Given what we know about Trump and congressional Republicans, they are unlikely to break out of this political boom-and-bust cycle. But if they were smart, Democrats would seize the opportunity to achieve a more sustainable majority by embracing a different model. They could start right away by laying out the kind of centrist compromises on immigration, taxes, climate and abortion that they would have been willing to accept, if only Republicans would a vote on them (which they won’t). And Democrats could promise that, when given back the majority, they would embrace a different legislative model, one that returns power and initiative to Members and committees and make it possible for bipartisan compromise to emerge.

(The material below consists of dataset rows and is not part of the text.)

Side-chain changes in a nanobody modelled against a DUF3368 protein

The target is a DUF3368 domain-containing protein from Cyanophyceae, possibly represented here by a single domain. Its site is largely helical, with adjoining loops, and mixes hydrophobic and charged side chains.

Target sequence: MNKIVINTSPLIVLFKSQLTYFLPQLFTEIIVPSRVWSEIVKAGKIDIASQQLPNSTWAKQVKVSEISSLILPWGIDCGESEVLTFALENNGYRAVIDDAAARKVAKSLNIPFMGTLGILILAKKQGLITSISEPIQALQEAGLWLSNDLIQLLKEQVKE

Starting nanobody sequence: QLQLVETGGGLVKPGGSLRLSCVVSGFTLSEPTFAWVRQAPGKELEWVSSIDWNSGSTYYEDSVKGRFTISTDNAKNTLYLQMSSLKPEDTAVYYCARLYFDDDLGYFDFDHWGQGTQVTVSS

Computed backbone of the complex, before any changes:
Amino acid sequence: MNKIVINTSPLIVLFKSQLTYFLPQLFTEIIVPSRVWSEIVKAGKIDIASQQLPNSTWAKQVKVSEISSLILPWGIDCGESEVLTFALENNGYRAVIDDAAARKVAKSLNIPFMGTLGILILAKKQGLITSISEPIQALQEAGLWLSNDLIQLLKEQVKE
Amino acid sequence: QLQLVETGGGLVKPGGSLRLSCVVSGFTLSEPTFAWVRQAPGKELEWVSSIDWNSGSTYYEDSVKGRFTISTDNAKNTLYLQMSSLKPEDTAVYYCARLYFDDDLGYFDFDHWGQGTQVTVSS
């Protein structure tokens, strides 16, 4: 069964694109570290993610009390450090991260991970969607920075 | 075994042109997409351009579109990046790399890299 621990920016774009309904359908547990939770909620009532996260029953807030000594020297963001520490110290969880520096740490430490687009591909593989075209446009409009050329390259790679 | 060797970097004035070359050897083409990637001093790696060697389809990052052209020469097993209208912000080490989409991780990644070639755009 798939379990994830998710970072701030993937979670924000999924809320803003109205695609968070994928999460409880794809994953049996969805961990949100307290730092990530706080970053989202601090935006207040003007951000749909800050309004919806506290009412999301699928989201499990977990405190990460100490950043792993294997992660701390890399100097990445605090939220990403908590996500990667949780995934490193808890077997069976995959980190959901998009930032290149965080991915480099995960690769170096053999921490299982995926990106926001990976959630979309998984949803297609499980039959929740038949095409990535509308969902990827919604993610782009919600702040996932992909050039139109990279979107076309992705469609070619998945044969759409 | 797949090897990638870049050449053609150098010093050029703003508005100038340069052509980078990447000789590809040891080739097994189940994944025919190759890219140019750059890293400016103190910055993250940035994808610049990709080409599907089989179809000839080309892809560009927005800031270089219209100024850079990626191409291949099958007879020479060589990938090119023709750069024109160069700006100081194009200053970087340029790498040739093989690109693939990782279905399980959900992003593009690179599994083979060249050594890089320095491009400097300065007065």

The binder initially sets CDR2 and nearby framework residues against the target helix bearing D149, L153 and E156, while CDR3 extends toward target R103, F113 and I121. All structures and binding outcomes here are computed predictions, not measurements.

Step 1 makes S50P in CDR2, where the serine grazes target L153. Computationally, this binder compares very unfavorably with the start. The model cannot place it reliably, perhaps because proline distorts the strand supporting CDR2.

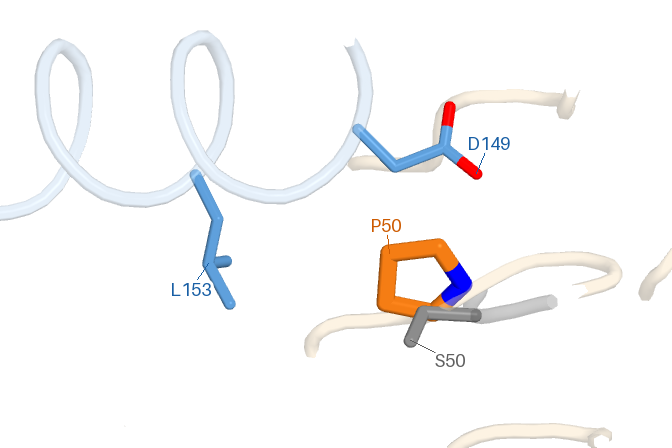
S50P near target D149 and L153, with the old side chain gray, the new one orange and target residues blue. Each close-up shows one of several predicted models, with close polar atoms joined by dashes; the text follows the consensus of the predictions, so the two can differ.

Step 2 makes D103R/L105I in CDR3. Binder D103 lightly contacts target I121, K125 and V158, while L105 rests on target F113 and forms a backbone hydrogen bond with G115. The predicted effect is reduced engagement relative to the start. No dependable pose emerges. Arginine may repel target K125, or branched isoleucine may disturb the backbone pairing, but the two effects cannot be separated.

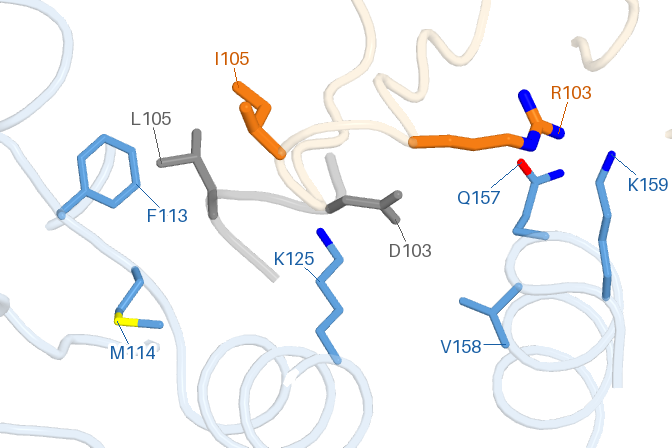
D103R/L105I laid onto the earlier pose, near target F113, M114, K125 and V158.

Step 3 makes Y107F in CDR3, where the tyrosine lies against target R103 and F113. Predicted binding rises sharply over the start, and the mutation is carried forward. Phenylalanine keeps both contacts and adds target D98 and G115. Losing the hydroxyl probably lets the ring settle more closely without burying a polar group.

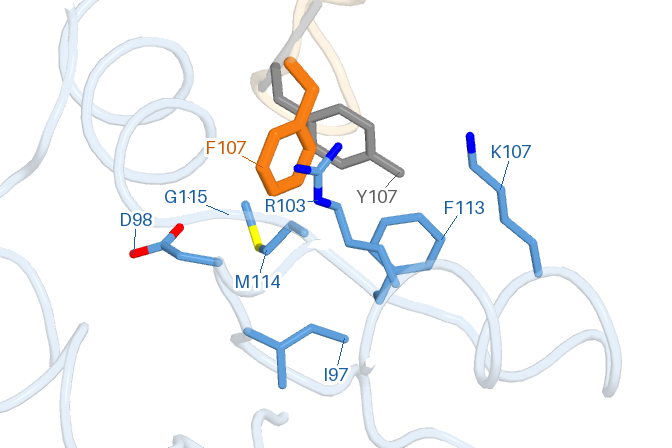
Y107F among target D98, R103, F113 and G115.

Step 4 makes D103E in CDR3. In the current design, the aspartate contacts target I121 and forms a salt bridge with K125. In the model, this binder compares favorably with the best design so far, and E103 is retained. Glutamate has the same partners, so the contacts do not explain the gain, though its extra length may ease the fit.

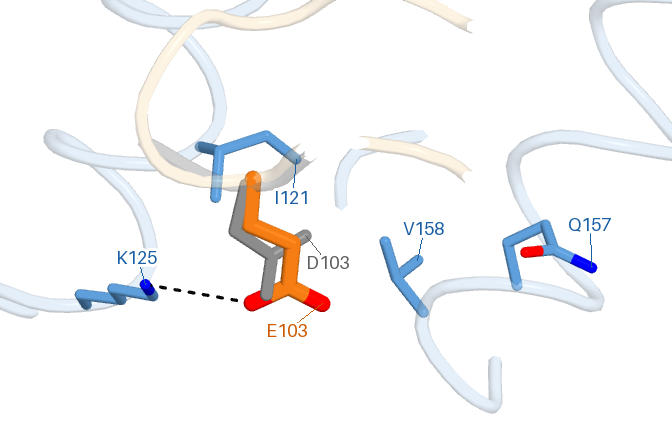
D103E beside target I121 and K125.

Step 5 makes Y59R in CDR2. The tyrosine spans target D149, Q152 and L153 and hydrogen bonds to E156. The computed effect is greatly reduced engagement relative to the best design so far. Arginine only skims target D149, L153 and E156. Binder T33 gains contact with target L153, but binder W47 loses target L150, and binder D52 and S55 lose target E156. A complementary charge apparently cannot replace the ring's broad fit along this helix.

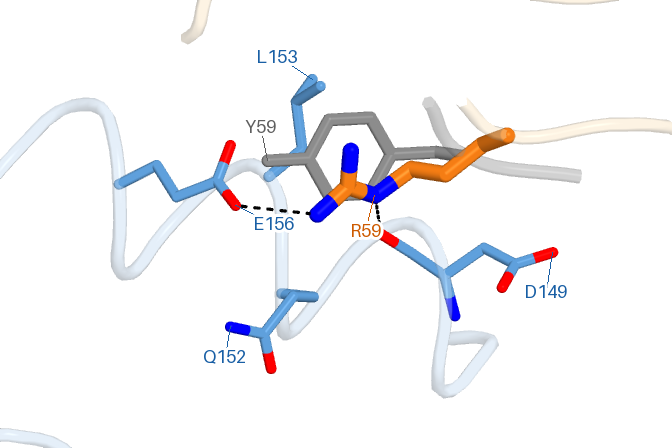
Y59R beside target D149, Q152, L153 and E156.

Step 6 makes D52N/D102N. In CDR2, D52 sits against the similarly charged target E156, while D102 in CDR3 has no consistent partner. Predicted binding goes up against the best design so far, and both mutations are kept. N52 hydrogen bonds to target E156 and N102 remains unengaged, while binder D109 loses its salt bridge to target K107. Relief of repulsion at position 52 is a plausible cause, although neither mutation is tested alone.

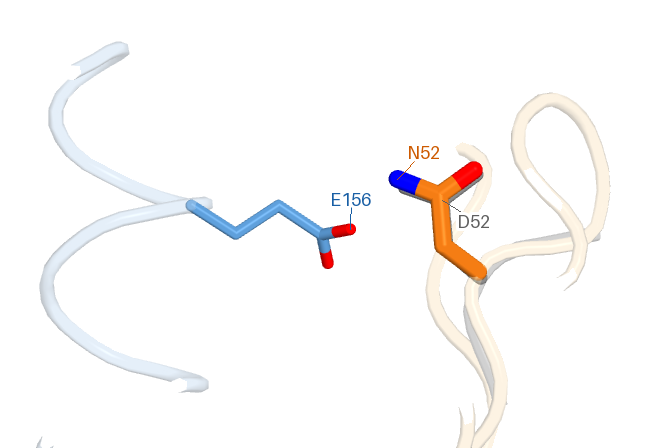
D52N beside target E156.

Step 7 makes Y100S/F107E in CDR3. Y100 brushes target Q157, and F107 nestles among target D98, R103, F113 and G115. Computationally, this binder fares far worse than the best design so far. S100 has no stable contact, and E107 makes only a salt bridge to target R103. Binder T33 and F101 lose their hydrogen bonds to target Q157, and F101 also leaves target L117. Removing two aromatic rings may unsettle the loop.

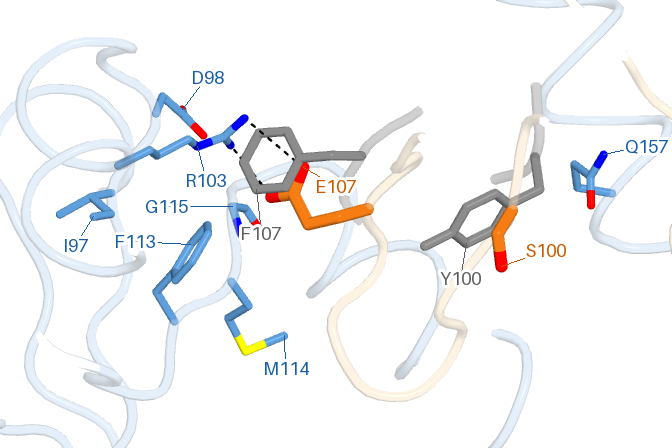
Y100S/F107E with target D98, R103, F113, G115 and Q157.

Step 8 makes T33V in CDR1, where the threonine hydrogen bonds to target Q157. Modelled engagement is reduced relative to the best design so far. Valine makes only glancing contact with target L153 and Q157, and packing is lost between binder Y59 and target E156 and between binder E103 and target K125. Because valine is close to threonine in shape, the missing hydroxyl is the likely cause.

The knee-jerk reaction to Democratic leaders will be to dismiss such suggestions as “unilateral disarmament” and “negotiating with ourselves” that serves only to “undermine party unity.” That’s exactly the kind of logic, of course that sustains all blood feuds. What that misses, of course, is the appeal that such an approach would have to the majority of voters—particularly swing voters—who have had enough of partisan brawling and dysfunction and would reward the party that ends the cycle of partisan retribution and resistance with a majority that could endure beyond the next election cycle.
Steven Pearlstein is a senior fellow at Penn Washington and director of its Fixing Congress Initiative. He is also Robinson Professor of Public Affairs at George Mason University and a former columnist for the Washington Post. The views expressed here are his own.